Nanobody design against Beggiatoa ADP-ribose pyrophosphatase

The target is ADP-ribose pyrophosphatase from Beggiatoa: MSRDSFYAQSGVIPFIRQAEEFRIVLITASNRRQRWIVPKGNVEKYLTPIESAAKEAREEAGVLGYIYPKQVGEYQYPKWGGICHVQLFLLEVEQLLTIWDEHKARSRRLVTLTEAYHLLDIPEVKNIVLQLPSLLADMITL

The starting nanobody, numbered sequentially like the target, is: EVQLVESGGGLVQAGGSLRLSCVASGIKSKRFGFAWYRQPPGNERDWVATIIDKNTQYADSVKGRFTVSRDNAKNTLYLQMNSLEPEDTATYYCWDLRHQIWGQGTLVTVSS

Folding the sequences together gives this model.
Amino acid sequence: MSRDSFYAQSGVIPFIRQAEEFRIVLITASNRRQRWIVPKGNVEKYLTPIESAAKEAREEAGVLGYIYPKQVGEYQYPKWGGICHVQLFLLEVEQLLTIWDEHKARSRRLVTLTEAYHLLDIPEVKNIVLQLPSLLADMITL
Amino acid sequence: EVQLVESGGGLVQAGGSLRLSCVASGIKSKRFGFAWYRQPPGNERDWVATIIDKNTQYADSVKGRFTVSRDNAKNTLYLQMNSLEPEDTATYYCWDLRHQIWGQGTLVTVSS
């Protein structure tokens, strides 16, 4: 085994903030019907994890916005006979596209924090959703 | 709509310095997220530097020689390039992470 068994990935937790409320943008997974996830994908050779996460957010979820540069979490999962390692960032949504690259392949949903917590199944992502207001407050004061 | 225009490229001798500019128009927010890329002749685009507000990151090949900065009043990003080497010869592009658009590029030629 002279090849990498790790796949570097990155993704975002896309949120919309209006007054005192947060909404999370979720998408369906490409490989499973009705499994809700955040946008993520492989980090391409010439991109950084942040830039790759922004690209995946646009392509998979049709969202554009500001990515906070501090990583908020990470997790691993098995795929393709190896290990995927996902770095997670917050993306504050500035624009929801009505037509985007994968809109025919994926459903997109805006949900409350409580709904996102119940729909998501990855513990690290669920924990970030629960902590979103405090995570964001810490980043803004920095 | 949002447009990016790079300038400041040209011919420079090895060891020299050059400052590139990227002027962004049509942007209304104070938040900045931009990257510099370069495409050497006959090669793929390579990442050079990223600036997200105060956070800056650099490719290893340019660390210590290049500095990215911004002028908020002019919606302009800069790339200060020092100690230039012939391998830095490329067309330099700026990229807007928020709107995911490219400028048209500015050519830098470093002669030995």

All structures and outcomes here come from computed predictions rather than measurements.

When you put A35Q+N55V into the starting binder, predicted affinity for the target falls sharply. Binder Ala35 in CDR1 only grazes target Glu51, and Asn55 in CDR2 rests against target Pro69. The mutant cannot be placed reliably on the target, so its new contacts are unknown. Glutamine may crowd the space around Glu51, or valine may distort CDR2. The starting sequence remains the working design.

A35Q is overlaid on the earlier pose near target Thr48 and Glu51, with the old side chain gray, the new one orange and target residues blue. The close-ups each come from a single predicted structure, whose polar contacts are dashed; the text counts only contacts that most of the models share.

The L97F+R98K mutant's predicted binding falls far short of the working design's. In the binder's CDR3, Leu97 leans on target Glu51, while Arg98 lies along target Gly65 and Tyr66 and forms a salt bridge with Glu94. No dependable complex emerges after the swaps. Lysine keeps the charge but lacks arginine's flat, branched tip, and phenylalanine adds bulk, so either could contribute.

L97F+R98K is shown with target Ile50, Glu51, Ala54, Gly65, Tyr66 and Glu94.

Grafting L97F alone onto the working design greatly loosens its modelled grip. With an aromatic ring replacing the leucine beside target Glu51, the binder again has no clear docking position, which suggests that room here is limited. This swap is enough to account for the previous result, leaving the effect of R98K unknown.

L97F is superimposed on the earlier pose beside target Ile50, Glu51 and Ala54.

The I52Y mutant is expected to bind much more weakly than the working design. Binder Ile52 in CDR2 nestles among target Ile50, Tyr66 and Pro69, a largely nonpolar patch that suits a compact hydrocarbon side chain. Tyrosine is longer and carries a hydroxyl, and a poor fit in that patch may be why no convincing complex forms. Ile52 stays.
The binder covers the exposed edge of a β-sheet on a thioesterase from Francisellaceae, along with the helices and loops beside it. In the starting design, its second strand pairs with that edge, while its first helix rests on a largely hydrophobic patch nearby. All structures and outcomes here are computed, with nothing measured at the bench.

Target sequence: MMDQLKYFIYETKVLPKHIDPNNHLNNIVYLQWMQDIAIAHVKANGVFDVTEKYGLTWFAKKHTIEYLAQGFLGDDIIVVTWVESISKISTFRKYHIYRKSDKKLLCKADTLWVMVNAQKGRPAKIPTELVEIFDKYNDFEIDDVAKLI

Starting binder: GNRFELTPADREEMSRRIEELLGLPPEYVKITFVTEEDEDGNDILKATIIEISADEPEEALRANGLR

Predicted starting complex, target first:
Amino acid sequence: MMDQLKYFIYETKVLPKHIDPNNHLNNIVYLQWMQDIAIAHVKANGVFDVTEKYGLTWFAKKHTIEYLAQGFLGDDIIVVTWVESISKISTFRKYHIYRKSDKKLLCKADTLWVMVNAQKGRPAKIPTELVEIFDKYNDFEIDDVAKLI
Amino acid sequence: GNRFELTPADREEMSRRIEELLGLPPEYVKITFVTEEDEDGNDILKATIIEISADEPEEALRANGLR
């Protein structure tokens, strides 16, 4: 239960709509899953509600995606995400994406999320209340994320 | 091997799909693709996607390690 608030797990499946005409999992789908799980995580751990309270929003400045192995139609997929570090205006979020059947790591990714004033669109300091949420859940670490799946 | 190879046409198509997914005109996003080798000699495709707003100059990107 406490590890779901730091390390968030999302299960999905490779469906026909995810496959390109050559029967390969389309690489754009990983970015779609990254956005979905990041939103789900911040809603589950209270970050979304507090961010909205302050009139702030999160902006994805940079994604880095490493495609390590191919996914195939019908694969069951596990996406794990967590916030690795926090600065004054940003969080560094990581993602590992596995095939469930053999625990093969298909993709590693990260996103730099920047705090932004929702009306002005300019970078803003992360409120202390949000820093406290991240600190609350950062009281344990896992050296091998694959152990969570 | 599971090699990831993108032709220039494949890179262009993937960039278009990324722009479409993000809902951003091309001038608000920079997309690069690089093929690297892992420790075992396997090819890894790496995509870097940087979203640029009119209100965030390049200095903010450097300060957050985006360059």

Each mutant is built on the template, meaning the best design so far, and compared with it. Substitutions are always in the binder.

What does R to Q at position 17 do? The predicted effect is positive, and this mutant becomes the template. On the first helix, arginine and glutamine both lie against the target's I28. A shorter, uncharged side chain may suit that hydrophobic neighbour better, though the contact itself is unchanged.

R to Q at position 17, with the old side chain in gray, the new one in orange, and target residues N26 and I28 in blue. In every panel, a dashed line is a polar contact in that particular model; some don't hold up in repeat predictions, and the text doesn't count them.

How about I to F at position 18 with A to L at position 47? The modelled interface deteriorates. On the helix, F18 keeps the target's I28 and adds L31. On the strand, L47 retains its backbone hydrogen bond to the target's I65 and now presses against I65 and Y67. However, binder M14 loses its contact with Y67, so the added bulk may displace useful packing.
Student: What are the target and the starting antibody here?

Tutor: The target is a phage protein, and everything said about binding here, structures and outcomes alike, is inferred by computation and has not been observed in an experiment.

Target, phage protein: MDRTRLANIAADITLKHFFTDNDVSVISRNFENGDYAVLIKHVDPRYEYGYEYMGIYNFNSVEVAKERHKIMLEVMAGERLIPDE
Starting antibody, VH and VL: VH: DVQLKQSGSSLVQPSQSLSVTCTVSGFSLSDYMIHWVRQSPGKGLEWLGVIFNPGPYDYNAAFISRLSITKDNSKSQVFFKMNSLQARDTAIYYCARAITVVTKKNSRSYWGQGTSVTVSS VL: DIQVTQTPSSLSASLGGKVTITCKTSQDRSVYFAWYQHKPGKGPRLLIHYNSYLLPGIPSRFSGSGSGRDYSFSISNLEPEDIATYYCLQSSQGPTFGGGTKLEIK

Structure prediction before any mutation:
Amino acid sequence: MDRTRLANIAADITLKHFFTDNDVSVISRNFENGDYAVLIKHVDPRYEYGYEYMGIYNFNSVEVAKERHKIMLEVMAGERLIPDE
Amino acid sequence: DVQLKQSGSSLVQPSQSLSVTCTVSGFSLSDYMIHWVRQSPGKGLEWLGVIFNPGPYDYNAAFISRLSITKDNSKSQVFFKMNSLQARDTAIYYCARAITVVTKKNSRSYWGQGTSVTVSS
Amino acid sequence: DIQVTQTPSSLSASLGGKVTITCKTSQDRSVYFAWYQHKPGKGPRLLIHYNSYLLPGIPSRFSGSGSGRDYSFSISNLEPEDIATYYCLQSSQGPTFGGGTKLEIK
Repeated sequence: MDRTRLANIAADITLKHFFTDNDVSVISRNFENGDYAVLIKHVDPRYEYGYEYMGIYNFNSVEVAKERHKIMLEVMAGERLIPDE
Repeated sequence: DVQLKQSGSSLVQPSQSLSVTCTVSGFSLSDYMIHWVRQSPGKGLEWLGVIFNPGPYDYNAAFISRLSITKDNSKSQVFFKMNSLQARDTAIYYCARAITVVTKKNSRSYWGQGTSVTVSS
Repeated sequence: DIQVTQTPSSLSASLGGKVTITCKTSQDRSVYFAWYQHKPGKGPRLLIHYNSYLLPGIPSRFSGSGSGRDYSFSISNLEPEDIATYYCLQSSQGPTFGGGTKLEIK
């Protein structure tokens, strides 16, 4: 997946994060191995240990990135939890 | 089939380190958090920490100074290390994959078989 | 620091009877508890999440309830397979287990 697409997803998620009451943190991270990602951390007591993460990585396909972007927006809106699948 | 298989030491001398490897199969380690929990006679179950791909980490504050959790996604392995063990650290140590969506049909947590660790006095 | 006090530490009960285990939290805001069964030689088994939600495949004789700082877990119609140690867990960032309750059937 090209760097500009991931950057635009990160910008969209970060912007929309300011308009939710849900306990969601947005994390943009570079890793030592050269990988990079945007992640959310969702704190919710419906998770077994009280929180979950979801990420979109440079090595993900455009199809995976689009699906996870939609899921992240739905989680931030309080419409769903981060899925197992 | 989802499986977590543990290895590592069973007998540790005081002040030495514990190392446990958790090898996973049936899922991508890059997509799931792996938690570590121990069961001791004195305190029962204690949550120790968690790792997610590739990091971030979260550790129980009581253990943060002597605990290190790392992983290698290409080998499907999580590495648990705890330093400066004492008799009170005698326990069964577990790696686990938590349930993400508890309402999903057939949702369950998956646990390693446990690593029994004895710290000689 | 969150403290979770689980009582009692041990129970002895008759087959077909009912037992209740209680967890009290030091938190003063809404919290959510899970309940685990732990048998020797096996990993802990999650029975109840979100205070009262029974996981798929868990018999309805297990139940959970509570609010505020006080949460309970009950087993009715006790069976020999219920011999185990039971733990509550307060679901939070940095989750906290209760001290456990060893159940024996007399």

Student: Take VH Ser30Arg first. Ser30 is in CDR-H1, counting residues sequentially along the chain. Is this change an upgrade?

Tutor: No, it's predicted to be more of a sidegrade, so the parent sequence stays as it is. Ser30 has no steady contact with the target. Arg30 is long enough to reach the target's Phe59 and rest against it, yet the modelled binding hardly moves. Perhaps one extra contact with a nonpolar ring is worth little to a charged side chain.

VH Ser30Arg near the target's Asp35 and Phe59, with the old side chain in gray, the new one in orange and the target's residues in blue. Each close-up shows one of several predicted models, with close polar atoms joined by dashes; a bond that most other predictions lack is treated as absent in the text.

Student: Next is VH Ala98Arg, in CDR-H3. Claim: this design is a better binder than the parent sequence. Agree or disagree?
==================================================
Exercise instructions: Every line holding the word "MDRTRLANIAADITLKHFFTDNDVSVISRNFENGDYAVLIKHVDPRYEYGYEYMGIYNFNSVEVAKERHKIMLEVMAGERLIPDE" should be copied out of the material.

Solved exercise:
Target, phage protein: MDRTRLANIAADITLKHFFTDNDVSVISRNFENGDYAVLIKHVDPRYEYGYEYMGIYNFNSVEVAKERHKIMLEVMAGERLIPDE
Amino acid sequence: MDRTRLANIAADITLKHFFTDNDVSVISRNFENGDYAVLIKHVDPRYEYGYEYMGIYNFNSVEVAKERHKIMLEVMAGERLIPDE
Repeated sequence: MDRTRLANIAADITLKHFFTDNDVSVISRNFENGDYAVLIKHVDPRYEYGYEYMGIYNFNSVEVAKERHKIMLEVMAGERLIPDE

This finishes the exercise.